Он жил до сих пор точно в тумане. Жил день за днем, как поденщик жизни. Застенчивость и чистота сердца делали застенчивыми и чистыми его мысли. И женщина была в его душе нарядно-светлым образом, на который можно и нужно молиться. И когда он, в минуты бунта тела, падал, он казнил себя за измену той святой, которая жила в его душе.
Панна Жозефина приблизила его далекие мысли к земле. Сразу отравила его сердце возможностями счастья, -- сейчас, теперь, немедленно. Приближались мгновенья решительные. Приближался страшный, ответственный на всю жизнь день, когда он бросит свой жребий, сам, собственноручно, и пойдет вперед со своим избранным счастьем.
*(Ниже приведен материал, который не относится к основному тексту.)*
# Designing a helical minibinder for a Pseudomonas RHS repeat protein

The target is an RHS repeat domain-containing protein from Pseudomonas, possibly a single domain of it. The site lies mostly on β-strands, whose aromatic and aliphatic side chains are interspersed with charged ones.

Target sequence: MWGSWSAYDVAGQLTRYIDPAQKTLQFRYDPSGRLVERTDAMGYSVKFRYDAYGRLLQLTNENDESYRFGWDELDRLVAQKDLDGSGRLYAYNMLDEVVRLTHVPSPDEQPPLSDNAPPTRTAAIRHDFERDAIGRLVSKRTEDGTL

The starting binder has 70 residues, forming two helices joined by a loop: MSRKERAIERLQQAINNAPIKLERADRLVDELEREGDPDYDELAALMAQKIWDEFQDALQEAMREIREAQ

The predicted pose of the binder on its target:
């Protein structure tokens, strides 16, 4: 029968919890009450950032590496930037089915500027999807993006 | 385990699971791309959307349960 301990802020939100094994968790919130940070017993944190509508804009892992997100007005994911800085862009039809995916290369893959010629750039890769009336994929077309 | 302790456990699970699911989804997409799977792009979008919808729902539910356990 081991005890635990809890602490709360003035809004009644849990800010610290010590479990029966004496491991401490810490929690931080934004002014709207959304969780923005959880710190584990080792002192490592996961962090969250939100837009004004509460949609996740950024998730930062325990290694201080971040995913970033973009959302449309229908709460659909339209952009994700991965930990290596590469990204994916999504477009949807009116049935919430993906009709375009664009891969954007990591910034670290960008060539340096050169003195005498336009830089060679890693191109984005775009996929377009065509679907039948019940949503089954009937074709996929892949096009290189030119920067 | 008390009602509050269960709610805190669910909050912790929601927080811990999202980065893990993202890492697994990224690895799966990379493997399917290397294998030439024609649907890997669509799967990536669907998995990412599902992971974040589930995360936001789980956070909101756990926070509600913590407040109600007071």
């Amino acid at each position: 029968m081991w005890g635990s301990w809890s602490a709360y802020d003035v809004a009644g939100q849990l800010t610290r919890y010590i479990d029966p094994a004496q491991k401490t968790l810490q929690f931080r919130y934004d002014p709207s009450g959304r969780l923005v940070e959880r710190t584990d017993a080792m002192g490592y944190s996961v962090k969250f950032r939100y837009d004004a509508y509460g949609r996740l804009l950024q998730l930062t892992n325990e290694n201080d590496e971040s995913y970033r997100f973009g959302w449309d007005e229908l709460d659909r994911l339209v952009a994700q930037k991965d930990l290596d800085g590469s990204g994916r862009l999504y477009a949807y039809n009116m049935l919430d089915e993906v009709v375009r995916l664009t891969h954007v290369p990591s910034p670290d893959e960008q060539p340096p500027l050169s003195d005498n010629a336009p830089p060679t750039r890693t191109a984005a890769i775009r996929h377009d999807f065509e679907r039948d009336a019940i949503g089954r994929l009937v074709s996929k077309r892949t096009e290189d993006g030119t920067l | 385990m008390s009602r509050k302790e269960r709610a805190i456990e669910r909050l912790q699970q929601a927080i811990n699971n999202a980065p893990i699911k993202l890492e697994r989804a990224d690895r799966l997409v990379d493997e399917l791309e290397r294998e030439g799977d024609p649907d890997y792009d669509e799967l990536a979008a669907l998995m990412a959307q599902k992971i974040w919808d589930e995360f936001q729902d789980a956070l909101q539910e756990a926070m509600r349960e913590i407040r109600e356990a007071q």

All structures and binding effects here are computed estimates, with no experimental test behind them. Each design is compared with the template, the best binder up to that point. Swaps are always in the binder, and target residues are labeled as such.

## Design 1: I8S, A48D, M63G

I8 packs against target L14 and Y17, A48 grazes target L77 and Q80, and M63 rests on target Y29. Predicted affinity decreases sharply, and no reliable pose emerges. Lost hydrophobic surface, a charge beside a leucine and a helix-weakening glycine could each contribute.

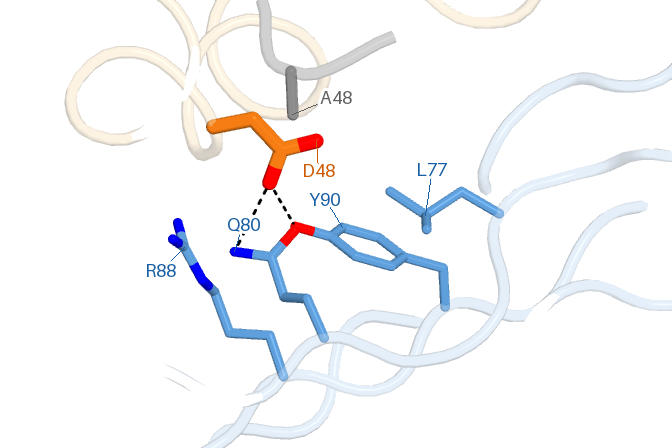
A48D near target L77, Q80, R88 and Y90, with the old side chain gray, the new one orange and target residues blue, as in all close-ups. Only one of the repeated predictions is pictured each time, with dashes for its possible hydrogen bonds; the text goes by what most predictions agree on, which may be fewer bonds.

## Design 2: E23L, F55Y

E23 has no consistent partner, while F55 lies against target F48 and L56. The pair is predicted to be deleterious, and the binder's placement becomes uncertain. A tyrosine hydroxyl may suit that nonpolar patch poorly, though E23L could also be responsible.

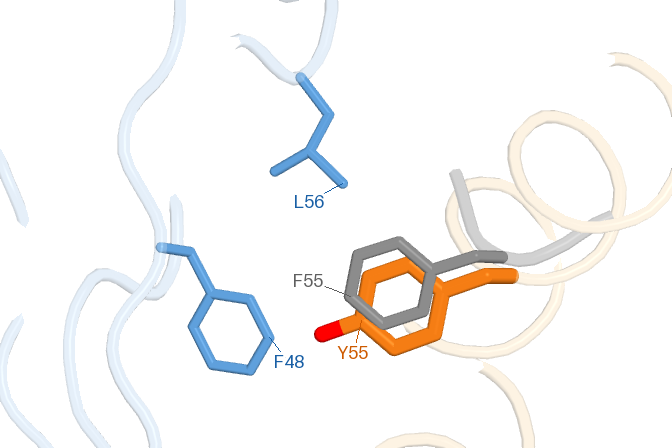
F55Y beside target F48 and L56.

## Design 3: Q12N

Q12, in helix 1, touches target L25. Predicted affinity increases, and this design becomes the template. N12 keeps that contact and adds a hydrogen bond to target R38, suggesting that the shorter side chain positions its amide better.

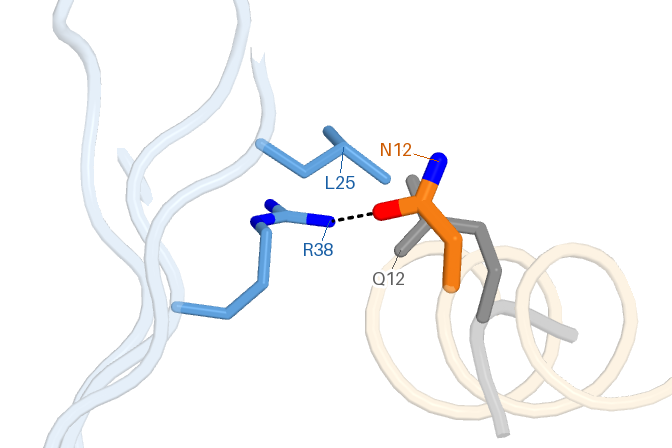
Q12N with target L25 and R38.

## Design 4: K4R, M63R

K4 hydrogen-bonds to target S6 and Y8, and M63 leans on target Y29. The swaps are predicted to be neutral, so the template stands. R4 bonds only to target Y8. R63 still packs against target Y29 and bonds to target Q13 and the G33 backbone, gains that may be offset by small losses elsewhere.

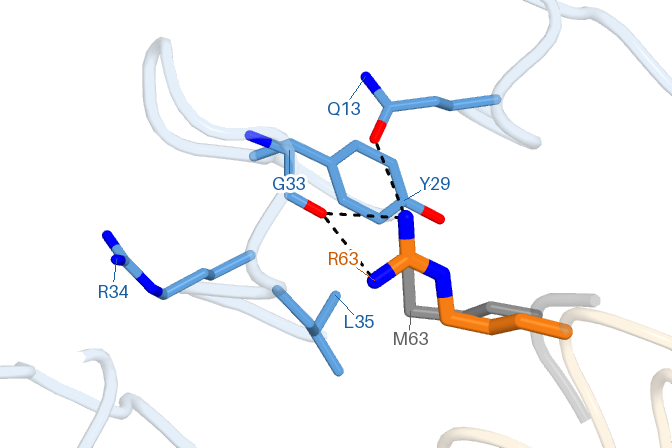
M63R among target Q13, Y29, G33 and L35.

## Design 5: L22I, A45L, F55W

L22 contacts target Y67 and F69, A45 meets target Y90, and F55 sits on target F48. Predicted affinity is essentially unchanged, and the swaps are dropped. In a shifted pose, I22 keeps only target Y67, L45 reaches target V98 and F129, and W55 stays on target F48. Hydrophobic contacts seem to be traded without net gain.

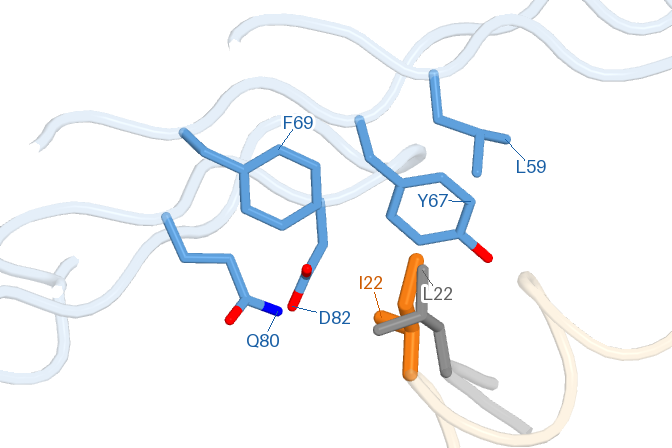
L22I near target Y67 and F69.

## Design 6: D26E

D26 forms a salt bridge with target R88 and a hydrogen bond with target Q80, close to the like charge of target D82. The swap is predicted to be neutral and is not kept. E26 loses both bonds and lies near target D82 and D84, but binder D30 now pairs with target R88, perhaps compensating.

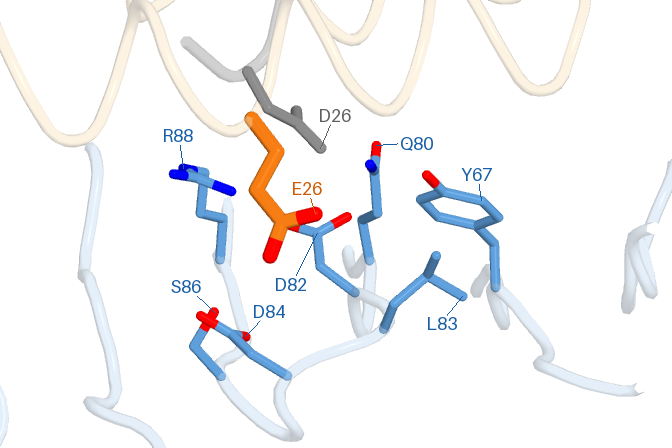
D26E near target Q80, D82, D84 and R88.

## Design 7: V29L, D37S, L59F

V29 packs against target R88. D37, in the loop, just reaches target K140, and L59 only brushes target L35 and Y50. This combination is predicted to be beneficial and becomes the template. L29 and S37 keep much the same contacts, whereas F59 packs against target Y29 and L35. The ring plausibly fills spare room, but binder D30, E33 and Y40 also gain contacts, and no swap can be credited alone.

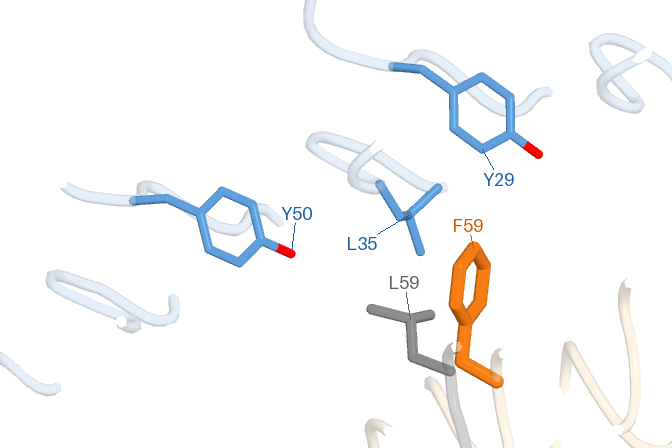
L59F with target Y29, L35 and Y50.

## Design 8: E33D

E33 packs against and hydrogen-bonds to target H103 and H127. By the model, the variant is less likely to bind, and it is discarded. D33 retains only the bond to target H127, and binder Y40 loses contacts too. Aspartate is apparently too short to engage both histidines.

Весь во власти разбуженных желаний, вырванных на свободу словами панны Жозефины, он весь день безотчетно жаждал любви. И эта жажда была чистой и застенчивой, как и он сам.
И, когда рядом, здесь, около своих невинных мечтаний, он видел нарумяненное лицо, вожделеющее продать себя, тело и вздрагивающие плечи, профессионально имитировавшие страсть, он чувствовал, что его тянет куда-то в бездну, где холодно и скользко, где ползают гады и где умирают души.
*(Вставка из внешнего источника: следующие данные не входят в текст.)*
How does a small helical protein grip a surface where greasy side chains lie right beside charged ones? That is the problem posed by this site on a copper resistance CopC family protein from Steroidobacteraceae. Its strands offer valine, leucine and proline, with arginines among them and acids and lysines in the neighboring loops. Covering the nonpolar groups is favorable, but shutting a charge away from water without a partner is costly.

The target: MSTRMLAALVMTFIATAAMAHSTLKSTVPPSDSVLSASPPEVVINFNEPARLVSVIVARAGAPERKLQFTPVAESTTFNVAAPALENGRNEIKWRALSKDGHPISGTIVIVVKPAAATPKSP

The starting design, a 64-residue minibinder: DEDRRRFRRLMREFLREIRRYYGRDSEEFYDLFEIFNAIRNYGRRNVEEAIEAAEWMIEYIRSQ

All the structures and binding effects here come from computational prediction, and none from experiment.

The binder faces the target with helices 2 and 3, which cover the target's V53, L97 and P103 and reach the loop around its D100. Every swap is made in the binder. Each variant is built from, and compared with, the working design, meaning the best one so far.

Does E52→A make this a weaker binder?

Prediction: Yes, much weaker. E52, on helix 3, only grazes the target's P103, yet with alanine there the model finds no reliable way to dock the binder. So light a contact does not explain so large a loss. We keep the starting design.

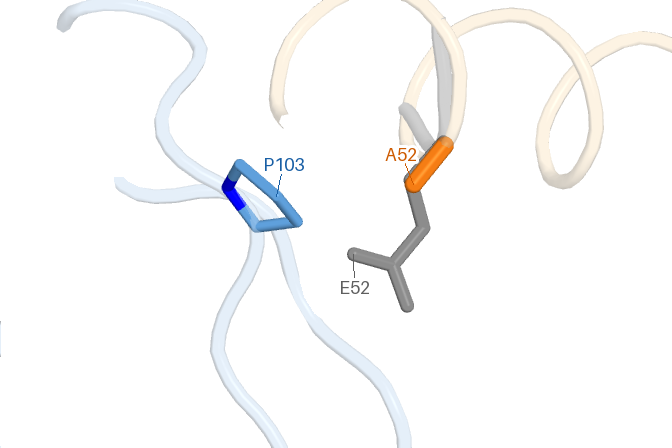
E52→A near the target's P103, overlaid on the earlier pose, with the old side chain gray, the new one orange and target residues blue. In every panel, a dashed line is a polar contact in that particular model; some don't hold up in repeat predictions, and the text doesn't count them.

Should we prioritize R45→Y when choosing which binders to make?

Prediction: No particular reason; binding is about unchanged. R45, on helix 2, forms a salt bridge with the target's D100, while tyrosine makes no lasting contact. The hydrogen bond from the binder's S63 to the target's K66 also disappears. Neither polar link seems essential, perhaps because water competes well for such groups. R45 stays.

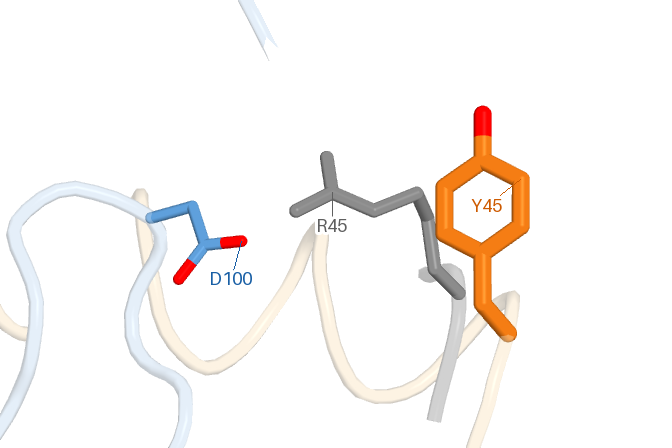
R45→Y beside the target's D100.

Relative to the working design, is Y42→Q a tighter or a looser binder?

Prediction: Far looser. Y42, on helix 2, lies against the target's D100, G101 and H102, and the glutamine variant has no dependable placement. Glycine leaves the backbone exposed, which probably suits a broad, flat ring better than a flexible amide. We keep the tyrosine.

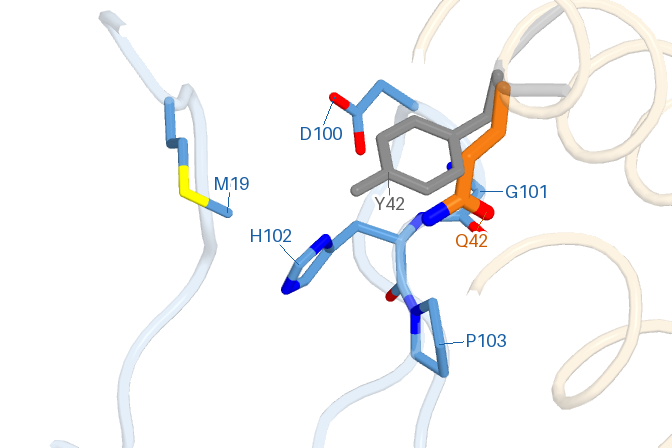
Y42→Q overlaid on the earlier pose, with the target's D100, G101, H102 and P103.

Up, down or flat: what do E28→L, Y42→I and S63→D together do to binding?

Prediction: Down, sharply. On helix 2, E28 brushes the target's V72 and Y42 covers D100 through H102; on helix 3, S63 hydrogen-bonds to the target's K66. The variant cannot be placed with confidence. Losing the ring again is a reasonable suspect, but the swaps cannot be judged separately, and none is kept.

Соседка придвинулась ближе, коснулась плечом, ожгла глазами, уже мутневшими от алкоголя, потрепала его рукой, затянутой в лайковую перчатку.
Боренька вздрогнул, ему ярко представилось, что там, под лайкой -- холодная влажная кожа, изгаженная поцелуями, купленными, быть может, в рассрочку.
И он отодвинулся, и стал жадно прислушиваться к анекдоту, который рассказывал Хмельницкий.
Все были пьяны. Холин дурачился, острил и изображал на своем подвижном лице мимикой то, что рассказывал Хмельницкий. И было столько наглого цинизма на этом розово-юном лице, что Боренька отвернулся и старался глядеть на Трофимыча.
Соседка опять потянулась к нему, но Боренька встал и подошел к буфету.